- [Exercise description]: Find the line below with "Phe52 in the" and the line with "Binder Tyr59 (CDR2)". Output exactly those lines and everything between them, leaving out the pictures.

- [Records to process]:
··········

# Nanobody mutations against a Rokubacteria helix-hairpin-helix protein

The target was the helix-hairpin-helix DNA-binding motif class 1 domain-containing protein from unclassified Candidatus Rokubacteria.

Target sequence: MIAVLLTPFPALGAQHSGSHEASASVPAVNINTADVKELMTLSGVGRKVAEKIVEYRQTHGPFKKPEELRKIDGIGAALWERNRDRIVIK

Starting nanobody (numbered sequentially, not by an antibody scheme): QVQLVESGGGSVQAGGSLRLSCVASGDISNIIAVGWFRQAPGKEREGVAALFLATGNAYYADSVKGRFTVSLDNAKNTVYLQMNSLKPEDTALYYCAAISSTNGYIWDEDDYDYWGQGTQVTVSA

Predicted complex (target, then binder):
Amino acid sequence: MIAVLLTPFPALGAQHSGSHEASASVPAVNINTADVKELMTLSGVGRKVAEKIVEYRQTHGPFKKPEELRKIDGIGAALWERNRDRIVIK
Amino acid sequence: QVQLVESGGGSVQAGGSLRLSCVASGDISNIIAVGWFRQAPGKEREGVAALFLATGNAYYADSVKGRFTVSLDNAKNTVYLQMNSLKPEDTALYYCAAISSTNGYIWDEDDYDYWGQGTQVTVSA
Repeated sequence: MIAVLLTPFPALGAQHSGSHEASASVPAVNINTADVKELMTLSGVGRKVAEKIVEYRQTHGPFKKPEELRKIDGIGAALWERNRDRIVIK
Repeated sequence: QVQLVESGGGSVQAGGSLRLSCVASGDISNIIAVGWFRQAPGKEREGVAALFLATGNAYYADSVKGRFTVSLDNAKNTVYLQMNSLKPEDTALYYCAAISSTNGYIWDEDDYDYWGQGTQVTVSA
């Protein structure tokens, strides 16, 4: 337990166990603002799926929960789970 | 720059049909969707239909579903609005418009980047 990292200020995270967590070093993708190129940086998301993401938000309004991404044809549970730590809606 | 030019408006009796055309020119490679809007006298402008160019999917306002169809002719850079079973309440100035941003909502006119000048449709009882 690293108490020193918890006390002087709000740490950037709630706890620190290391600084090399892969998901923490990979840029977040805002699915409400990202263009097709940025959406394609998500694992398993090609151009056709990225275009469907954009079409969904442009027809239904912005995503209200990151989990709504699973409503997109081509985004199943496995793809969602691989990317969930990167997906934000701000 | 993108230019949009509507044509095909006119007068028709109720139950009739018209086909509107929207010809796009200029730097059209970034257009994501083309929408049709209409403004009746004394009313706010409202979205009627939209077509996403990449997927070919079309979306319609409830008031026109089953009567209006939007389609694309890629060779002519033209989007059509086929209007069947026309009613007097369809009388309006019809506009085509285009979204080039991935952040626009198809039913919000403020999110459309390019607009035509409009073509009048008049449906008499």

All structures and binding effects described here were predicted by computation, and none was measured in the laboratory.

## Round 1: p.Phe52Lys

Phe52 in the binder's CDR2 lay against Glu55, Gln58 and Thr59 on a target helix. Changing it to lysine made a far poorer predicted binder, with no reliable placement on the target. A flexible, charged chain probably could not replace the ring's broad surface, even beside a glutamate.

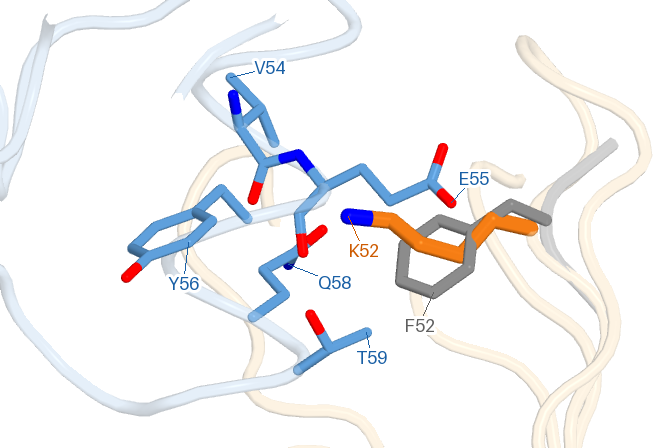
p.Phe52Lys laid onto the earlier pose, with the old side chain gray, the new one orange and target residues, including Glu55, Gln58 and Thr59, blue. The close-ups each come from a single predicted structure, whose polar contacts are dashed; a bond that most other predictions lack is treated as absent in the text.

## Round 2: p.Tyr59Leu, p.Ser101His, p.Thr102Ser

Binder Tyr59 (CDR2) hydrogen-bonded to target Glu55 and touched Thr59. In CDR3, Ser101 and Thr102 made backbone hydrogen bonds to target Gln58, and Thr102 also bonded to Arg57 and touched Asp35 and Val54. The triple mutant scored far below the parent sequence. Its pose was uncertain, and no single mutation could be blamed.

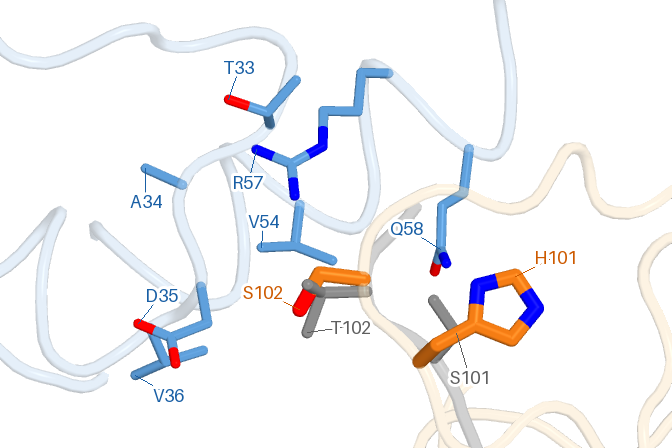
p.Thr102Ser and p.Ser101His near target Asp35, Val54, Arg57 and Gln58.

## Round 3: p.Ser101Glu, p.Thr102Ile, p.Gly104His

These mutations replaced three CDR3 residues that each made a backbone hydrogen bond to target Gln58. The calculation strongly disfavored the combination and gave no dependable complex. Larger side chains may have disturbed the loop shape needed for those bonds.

··········

- [Completed exercise]:
Phe52 in the binder's CDR2 lay against Glu55, Gln58 and Thr59 on a target helix. Changing it to lysine made a far poorer predicted binder, with no reliable placement on the target. A flexible, charged chain probably could not replace the ring's broad surface, even beside a glutamate.

p.Phe52Lys laid onto the earlier pose, with the old side chain gray, the new one orange and target residues, including Glu55, Gln58 and Thr59, blue. The close-ups each come from a single predicted structure, whose polar contacts are dashed; a bond that most other predictions lack is treated as absent in the text.

## Round 2: p.Tyr59Leu, p.Ser101His, p.Thr102Ser

Binder Tyr59 (CDR2) hydrogen-bonded to target Glu55 and touched Thr59. In CDR3, Ser101 and Thr102 made backbone hydrogen bonds to target Gln58, and Thr102 also bonded to Arg57 and touched Asp35 and Val54. The triple mutant scored far below the parent sequence. Its pose was uncertain, and no single mutation could be blamed.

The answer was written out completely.